Meek is a U.S. Marine Corps veteran who runs a company called Sandboxx, which helps members of the armed forces assimilate to military life and also to exit. Webb is a chief petty officer in the U.S. Navy and a member of the Sea Chanters, the U.S. Navy official chorus. Both fell in love with flying in their thirties and have accumulated ratings and airplanes in record time. Meek used his G.I. Bill benefits to start pilot training. He has commercial single- and multiengine certificates, a seaplane rating, a tailwheel endorsement, an instrument rating, and 850 hours. He owns a Piper Lance that the club uses and has several other aircraft. Webb is a CFI and multiengine instructor—ratings all earned since he started training in 2017. He has approximately 695 hours total time and also owns several aircraft that he leases to the club.
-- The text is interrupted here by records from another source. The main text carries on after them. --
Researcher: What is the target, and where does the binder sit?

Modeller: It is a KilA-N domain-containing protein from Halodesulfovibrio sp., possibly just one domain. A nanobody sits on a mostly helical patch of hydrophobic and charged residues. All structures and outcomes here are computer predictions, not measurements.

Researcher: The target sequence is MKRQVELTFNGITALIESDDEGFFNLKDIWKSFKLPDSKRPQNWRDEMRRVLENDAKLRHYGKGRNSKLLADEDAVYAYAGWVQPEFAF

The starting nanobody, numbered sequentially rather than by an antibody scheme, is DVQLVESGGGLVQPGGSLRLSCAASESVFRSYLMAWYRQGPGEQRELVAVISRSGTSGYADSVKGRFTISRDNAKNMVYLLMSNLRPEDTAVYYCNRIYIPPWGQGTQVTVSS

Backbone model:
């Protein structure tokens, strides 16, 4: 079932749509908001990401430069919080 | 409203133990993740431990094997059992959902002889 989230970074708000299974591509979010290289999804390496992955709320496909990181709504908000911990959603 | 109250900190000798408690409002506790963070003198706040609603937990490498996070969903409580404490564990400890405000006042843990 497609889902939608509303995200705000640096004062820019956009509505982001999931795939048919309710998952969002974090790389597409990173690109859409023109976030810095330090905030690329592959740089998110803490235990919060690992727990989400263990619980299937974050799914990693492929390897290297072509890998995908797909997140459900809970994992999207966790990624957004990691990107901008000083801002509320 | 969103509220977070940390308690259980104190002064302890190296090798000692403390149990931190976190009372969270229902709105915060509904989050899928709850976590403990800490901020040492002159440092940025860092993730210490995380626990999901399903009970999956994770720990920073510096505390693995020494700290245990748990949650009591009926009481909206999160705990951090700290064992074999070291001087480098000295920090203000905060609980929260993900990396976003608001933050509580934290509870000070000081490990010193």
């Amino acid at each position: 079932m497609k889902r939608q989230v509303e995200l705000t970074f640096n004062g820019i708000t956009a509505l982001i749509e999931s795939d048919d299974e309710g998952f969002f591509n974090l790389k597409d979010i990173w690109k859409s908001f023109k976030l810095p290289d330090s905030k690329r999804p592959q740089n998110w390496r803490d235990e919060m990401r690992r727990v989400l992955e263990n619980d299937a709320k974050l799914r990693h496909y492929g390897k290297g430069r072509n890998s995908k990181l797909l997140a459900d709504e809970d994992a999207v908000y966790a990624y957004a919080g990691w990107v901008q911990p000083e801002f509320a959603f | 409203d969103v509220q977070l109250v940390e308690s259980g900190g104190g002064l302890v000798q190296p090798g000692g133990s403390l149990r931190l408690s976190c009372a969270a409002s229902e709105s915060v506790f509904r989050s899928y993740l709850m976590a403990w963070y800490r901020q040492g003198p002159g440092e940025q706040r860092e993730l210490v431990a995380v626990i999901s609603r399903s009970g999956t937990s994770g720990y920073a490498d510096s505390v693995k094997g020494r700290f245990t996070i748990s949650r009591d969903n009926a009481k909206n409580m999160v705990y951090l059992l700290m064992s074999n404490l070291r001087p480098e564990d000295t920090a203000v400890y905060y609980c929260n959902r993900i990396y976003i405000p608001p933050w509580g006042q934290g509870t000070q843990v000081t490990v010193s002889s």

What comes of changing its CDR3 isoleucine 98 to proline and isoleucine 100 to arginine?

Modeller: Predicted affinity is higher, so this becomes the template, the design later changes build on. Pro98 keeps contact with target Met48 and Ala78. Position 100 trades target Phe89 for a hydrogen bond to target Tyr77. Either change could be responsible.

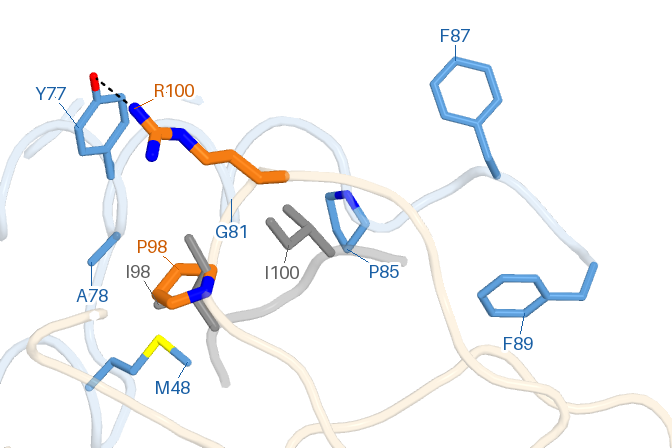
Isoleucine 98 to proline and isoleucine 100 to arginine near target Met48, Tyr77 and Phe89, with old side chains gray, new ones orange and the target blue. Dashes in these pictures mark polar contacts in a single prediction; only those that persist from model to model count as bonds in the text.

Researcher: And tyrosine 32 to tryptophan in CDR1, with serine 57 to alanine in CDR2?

When airplanes are AOA, I think about the missed opportunities for our members. It really breaks my heart. Darrin and his team are working 24/7 to keep our birds sky worthy for our aviatiors.When the two met, they agreed that in addition to a culture of fun and acceptance, safety and availability of aircraft were more important than inexpensive pricing and to that end were concerned with the maintenance of club aircraft. Maintaining club aircraft is one of the challenges of flying clubs; aircraft often get into a queue waiting at maintenance shops and then are not available to members. Meek and Webb met A&P/IA Darrin Rimbey at a local aviation shop and the U.S. Marine Corps veteran is tailormade for the fun-loving group. The group co-founded the Flywyld maintenance shop in a hangar at Manassas Regional Airport.
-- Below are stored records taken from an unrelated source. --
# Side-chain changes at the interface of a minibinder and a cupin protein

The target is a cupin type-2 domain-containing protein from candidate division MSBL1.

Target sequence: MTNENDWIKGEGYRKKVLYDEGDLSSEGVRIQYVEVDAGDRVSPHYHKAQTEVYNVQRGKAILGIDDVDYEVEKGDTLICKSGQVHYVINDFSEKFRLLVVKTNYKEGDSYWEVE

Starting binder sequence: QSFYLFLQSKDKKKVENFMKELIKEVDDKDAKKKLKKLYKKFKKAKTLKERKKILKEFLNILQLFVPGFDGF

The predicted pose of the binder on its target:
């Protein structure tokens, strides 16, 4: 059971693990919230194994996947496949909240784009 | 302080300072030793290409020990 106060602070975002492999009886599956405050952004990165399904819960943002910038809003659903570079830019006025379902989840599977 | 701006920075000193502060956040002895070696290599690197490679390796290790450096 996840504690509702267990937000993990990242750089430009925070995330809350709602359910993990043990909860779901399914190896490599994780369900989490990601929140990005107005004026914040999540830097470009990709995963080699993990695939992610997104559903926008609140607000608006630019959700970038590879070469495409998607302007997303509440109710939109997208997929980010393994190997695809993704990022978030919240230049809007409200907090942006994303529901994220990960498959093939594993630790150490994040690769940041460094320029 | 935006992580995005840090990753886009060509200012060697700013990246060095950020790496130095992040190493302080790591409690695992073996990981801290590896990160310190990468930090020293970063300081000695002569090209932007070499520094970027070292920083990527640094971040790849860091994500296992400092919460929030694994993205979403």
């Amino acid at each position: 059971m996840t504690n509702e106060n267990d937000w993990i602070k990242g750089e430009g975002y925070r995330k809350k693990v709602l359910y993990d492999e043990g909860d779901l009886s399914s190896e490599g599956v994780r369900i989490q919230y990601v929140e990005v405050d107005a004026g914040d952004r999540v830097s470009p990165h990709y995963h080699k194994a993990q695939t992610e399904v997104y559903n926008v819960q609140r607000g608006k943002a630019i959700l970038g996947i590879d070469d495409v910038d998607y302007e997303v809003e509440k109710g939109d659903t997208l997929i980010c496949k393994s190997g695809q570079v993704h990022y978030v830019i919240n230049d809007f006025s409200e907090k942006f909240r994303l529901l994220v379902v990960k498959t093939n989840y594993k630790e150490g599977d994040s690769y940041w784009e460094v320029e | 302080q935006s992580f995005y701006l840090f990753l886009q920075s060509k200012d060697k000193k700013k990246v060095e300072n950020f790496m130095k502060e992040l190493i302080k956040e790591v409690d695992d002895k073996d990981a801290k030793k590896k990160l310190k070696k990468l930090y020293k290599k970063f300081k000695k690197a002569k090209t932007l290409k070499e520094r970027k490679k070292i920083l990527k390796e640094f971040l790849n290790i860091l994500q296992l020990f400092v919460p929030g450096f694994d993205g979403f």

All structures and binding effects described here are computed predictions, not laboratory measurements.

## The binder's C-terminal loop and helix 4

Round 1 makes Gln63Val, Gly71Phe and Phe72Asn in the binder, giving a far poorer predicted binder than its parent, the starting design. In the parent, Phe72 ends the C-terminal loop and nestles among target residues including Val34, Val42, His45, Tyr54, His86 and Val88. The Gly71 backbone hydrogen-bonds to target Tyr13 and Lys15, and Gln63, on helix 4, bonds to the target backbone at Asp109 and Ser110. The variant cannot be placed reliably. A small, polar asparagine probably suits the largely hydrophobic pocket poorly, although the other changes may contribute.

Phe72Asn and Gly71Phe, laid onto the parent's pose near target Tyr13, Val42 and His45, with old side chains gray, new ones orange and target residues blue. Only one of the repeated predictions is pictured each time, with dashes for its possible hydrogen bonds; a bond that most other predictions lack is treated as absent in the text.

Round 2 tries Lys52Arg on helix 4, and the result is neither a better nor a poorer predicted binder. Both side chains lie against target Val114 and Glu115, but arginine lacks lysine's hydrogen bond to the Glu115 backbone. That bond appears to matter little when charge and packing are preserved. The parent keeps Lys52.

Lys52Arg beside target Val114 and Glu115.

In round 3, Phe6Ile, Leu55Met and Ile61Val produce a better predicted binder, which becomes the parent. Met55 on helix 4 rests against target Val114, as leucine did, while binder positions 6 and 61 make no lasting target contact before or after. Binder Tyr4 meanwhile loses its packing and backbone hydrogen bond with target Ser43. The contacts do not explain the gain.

“Those of us who own and lease the aircraft to the club absolutely love knowing our sky machines are making smiles and unforgettable memories,” said Meek. “When airplanes are AOG, I think about the missed opportunities for our members. It truly breaks my heart. Darrin and his team are working 24/7 to keep our birds sky worthy for our aviators.”
A recent experience showed that value: Webb was to take one of the club’s student pilots (they accept just a few) up for his check flight, but the aircraft was displaying issues that concerned Webb. He asked Rimbey’s team to quickly look at the airplane. Within 20 minutes the minor squawk was addressed, and the aircraft was airworthy. “And he [the student] passed,” Webb said.
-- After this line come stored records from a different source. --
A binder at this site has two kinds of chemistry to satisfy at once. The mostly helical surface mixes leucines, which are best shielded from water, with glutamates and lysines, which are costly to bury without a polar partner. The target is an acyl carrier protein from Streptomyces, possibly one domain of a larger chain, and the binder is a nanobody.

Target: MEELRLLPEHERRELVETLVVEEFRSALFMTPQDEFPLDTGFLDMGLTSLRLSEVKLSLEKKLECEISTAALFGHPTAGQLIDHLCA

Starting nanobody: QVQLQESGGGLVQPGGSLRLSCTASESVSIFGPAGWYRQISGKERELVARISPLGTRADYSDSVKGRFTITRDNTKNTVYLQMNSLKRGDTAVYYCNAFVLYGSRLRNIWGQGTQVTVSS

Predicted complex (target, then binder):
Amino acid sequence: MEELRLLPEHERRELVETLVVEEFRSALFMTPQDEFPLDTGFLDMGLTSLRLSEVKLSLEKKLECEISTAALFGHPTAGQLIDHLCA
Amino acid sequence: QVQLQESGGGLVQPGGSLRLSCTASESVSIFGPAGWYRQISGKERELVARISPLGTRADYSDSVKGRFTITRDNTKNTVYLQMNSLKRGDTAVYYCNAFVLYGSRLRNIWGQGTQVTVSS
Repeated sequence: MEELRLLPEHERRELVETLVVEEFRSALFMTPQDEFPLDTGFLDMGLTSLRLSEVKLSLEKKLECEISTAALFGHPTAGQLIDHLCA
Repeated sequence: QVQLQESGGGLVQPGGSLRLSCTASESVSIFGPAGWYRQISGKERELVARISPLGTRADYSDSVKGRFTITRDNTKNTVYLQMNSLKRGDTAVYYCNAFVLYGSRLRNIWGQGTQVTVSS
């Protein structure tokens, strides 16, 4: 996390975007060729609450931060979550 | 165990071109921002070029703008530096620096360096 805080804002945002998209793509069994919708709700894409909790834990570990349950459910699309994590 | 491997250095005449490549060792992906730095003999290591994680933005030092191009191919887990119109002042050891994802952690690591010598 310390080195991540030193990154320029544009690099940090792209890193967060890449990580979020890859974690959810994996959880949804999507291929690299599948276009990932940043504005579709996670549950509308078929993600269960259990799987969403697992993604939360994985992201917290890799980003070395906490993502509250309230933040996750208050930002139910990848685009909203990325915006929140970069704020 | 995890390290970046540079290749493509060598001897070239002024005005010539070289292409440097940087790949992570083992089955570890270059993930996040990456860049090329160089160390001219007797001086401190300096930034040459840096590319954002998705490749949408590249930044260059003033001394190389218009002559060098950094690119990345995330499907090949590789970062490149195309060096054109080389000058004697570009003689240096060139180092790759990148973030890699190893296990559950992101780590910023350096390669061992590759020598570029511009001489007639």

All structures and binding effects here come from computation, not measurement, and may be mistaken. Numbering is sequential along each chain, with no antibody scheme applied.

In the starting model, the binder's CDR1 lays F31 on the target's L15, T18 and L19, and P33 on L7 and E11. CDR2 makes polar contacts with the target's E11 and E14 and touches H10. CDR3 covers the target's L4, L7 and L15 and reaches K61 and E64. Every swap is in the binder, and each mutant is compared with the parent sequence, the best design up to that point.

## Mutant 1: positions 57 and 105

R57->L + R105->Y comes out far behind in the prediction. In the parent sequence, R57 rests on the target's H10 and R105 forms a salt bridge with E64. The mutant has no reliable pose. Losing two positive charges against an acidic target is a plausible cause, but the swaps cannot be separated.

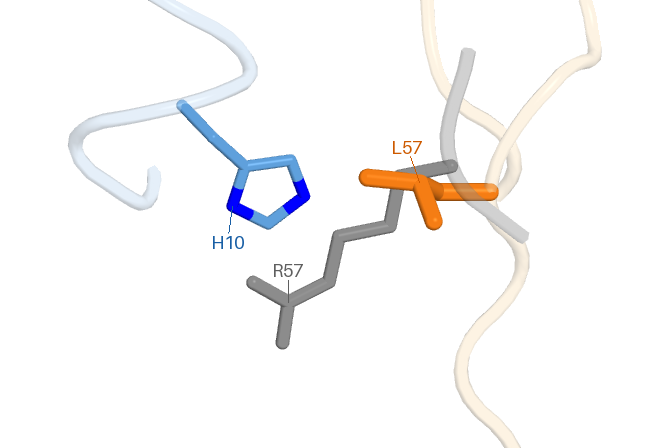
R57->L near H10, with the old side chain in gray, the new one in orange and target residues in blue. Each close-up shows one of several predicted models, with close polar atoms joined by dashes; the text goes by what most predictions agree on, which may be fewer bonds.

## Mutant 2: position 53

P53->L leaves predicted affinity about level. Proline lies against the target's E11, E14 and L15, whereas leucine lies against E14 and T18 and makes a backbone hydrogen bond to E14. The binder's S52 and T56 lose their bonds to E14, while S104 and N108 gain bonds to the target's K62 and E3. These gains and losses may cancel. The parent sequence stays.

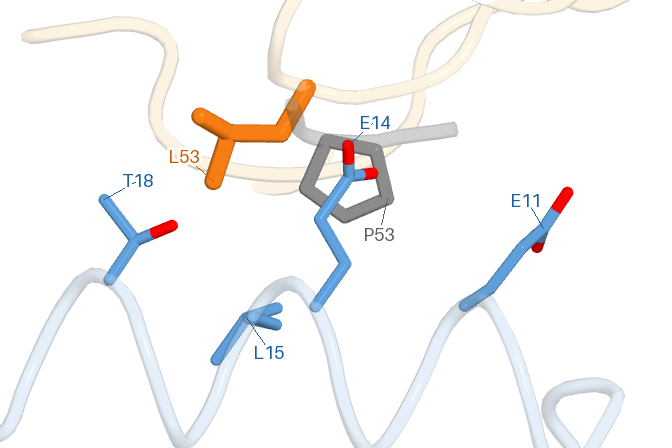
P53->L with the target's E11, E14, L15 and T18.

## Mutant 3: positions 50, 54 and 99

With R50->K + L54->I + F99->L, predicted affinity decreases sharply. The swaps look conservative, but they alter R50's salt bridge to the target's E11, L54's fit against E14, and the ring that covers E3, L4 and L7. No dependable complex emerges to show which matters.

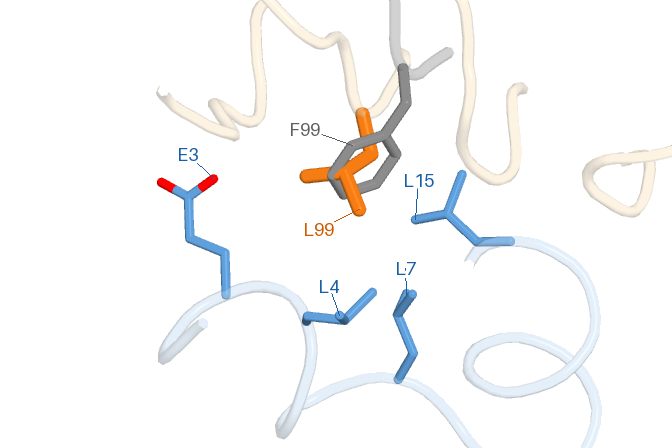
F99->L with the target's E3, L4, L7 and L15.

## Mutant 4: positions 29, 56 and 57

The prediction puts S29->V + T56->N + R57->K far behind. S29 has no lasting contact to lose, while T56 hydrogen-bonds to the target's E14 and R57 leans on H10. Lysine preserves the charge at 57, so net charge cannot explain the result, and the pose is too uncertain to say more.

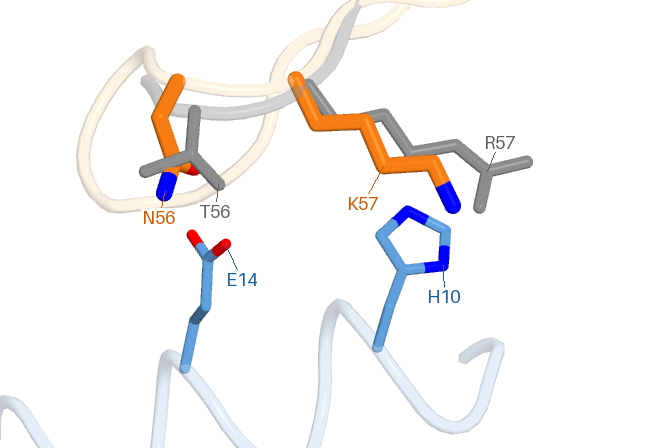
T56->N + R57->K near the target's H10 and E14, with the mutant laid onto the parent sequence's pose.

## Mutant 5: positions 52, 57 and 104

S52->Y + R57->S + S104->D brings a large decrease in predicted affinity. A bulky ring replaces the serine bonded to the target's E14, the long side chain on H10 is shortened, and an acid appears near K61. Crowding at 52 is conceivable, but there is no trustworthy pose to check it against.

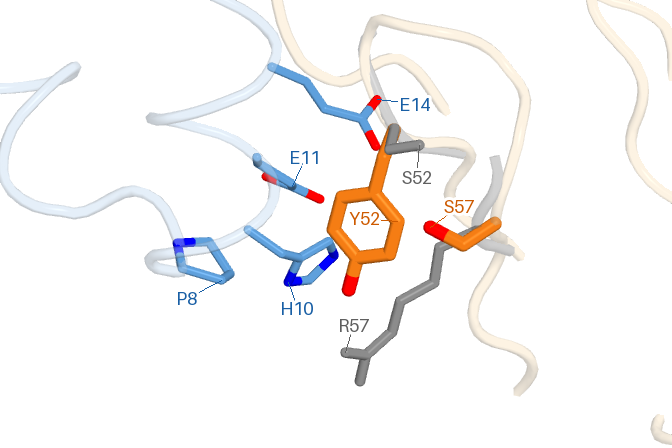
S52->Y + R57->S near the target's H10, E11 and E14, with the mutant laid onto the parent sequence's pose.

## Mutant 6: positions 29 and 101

“Although our priority is servicing our club aircraft, we are booked solid with work from other general aviation customers,” said Rimbey. “We do our very best to keep the club aircraft airworthy; sometimes that is not always possible. My least favorite part is having to inform the members that the aircraft may not be airworthy for a period of time.”
“My favorite part of the club has been meeting each member as they consider joining. I love sharing Flywyld’s vision and seeing eyes light up when they realize that, yes, they want more from a club than just cheap flying,” said Webb. “We may not be for everyone, but we certainly are a destination for passionate pilots who are looking to share their love of aviation with others. Witnessing those moments when we come together, share a great flying experience, and learn from each other is very rewarding.”